= ASSIGNMENT =
Please copy exactly the part of the records below that opens with the line containing "E33Q neutralizes a" and closes with the line containing "## Helix 3 opposite Arg106", leaving out any pictures.

= GIVEN ENTRIES =
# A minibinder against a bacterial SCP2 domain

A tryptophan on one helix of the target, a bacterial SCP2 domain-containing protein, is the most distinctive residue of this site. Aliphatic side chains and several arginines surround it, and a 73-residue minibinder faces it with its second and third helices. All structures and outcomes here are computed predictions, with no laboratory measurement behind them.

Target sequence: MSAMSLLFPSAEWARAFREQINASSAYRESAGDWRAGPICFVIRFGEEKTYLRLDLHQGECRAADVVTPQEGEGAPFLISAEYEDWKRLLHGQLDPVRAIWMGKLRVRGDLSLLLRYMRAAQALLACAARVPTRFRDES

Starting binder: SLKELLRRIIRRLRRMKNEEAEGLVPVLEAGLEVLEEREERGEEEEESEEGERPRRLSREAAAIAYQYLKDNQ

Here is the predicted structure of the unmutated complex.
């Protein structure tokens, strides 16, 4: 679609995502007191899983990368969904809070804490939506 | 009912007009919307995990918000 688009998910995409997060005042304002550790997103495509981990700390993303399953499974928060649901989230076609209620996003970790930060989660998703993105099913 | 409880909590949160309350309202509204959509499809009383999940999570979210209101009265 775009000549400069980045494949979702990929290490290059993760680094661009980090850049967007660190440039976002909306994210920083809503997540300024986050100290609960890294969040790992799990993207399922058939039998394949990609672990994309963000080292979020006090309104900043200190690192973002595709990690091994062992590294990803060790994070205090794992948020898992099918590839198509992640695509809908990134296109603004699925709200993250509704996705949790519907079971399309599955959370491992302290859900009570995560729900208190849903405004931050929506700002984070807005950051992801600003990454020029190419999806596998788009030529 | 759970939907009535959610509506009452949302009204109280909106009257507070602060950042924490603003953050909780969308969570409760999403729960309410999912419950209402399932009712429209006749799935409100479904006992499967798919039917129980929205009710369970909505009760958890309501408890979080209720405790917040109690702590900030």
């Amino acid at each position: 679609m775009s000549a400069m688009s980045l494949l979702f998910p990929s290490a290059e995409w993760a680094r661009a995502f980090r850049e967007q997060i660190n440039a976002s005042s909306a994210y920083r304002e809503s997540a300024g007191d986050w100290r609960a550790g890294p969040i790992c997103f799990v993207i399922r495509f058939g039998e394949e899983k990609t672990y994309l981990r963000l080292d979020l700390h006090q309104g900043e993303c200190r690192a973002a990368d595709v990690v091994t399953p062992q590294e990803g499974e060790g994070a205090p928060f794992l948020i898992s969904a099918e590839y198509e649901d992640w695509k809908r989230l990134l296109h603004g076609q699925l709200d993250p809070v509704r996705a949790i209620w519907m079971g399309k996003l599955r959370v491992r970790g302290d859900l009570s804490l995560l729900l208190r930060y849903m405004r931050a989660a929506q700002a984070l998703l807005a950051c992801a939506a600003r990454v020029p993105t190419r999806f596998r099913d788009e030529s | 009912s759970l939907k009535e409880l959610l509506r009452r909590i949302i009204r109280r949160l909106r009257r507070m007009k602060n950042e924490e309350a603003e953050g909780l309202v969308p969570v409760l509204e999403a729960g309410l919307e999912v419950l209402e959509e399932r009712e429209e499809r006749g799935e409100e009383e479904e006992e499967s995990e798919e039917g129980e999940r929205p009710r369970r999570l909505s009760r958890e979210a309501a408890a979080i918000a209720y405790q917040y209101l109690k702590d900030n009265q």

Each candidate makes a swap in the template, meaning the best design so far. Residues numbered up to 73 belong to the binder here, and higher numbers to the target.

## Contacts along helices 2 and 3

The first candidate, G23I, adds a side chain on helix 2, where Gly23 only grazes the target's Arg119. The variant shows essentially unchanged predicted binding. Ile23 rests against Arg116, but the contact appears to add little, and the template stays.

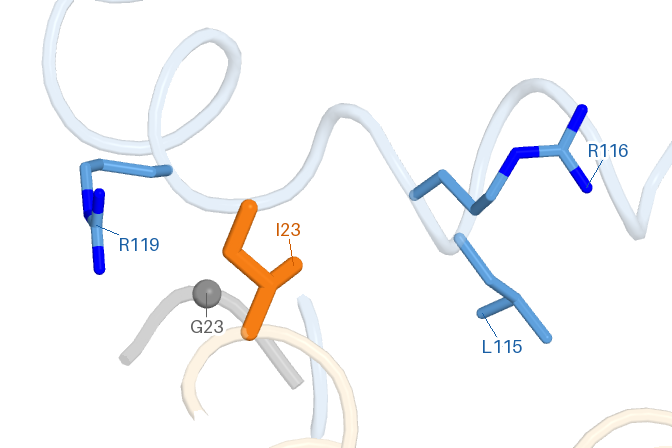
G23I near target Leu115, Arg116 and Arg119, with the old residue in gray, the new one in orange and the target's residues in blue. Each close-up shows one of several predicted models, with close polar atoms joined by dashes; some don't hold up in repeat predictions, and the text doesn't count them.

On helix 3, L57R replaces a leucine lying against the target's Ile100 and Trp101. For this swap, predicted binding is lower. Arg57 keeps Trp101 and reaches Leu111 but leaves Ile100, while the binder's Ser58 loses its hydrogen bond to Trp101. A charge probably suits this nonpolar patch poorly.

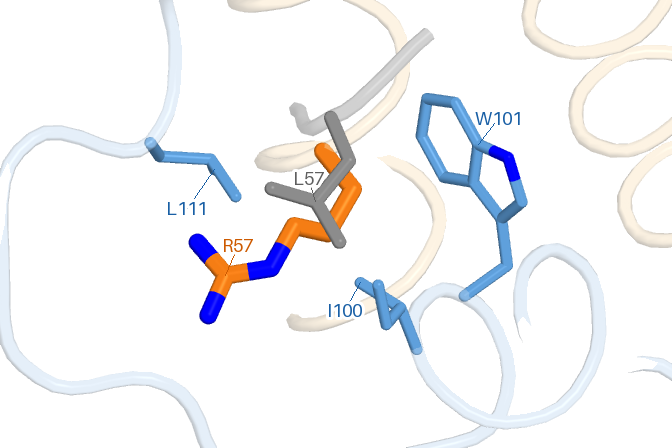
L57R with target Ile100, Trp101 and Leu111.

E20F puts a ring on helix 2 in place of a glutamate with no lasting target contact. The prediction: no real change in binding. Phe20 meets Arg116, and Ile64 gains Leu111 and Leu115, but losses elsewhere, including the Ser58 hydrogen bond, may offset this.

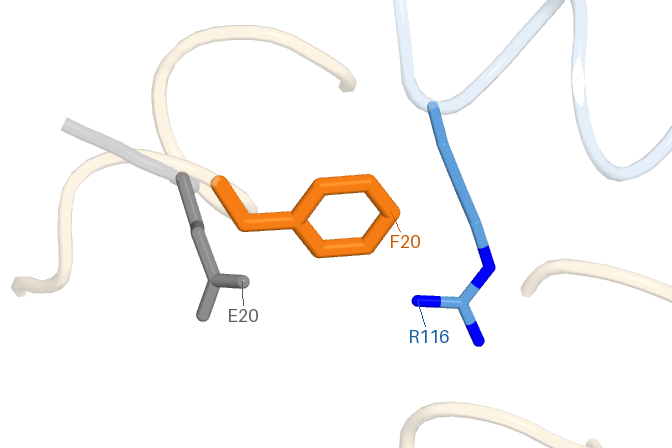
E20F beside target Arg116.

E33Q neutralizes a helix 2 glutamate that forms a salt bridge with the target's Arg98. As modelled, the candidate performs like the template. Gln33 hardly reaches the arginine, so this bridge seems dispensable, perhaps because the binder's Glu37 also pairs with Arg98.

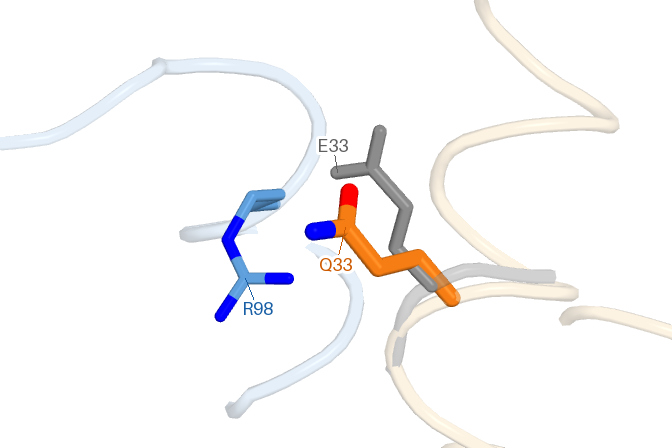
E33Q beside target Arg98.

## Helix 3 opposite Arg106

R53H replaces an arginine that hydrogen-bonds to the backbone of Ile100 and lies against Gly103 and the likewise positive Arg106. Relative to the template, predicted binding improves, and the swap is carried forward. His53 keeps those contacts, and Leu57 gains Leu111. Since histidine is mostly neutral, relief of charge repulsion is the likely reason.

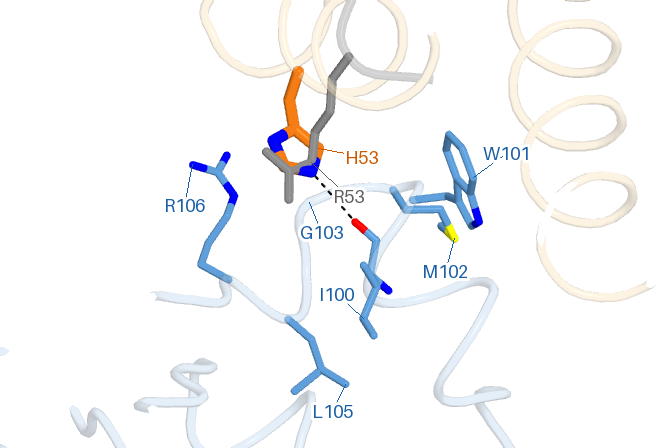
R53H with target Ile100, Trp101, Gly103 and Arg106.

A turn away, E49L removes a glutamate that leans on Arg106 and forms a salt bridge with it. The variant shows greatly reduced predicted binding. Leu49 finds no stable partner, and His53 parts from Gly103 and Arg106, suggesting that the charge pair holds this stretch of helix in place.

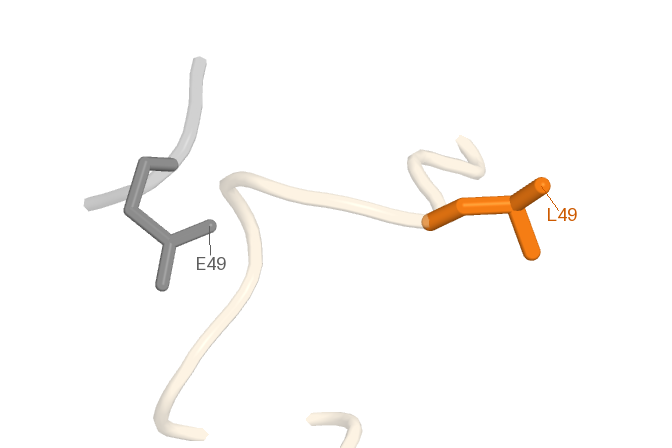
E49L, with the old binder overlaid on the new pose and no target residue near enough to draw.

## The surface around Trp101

= OUTPUT BELOW =
E33Q neutralizes a helix 2 glutamate that forms a salt bridge with the target's Arg98. As modelled, the candidate performs like the template. Gln33 hardly reaches the arginine, so this bridge seems dispensable, perhaps because the binder's Glu37 also pairs with Arg98.

E33Q beside target Arg98.

## Helix 3 opposite Arg106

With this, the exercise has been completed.